#### [Exercise goal]
Below are records; copy every line in them that holds the word "containing".
⟨
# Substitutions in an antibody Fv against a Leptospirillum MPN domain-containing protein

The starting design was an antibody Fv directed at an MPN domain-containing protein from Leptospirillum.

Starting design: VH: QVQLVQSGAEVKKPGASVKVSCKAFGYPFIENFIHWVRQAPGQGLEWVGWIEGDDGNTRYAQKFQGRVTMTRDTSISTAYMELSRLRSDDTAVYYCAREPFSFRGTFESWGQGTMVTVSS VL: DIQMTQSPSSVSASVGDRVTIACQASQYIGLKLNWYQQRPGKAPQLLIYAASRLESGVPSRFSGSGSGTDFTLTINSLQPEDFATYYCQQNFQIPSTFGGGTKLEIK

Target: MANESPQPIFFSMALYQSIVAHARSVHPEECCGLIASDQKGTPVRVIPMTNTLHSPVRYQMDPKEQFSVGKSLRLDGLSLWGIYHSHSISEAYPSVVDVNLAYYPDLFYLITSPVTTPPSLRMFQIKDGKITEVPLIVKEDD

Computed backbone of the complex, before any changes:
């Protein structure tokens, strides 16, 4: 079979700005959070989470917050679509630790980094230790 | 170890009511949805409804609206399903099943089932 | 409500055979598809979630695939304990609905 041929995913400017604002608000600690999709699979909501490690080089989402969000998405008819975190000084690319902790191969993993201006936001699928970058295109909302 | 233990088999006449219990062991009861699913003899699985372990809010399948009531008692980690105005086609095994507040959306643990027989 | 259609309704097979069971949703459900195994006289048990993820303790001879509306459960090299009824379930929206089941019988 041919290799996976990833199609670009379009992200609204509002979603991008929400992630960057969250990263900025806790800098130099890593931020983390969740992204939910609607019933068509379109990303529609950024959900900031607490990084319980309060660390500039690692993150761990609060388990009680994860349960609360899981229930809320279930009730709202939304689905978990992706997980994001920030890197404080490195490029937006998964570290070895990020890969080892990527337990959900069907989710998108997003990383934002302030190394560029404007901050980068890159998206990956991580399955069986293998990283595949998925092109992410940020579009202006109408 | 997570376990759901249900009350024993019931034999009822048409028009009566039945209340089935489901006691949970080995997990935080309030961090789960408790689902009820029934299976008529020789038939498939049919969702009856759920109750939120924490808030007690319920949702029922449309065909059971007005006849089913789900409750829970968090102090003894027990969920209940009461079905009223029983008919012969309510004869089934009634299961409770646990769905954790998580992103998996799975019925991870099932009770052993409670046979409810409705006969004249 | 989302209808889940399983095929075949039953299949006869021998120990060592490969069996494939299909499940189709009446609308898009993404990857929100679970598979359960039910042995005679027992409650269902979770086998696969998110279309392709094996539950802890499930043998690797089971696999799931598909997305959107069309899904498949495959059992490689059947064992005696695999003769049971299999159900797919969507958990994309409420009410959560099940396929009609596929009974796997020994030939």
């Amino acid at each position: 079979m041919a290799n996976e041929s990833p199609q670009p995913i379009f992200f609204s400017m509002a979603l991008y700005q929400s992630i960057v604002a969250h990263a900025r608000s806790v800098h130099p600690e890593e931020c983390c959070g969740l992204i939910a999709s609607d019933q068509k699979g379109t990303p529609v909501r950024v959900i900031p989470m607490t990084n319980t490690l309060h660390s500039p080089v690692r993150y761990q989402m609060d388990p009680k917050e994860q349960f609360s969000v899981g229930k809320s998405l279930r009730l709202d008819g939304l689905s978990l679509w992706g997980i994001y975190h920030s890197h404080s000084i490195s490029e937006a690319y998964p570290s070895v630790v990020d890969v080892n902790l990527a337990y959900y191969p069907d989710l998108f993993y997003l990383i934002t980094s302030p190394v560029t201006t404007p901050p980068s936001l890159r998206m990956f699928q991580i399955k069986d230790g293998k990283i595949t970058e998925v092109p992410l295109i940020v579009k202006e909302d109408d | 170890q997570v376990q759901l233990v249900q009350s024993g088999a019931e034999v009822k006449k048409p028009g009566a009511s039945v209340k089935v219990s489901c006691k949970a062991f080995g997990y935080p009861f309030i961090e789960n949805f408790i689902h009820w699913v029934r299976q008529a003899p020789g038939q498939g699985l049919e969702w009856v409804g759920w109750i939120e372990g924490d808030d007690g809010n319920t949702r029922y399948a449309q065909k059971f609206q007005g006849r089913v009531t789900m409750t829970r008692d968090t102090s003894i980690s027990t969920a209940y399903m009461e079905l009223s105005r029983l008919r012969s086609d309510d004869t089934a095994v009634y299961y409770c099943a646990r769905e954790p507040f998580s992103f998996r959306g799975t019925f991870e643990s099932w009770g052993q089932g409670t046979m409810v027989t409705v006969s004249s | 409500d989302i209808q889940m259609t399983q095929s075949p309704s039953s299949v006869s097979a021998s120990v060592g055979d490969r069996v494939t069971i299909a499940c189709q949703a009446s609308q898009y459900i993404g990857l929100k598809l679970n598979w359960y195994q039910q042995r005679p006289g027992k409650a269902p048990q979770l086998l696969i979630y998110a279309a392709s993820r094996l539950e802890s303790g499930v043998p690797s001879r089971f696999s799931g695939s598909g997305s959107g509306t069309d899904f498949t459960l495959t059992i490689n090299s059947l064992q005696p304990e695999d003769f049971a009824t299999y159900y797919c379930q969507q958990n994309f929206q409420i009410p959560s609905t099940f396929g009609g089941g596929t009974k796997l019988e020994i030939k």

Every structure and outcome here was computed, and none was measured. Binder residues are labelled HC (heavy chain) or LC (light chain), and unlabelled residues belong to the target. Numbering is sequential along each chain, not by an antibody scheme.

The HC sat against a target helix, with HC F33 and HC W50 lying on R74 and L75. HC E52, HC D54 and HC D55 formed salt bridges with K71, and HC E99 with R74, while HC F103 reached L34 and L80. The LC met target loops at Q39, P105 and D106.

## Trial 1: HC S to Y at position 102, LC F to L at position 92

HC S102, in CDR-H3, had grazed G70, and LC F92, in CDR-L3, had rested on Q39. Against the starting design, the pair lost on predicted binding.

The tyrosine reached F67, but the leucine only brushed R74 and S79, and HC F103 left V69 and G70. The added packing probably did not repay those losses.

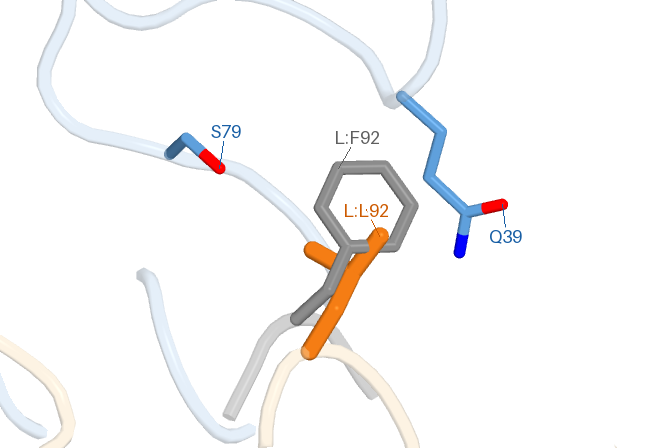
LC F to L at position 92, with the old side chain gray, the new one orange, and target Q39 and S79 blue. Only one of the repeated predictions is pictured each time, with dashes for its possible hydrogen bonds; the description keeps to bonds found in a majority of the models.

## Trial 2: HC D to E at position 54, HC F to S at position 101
⟩
#### [Result for this exercise]
# Substitutions in an antibody Fv against a Leptospirillum MPN domain-containing protein
The starting design was an antibody Fv directed at an MPN domain-containing protein from Leptospirillum.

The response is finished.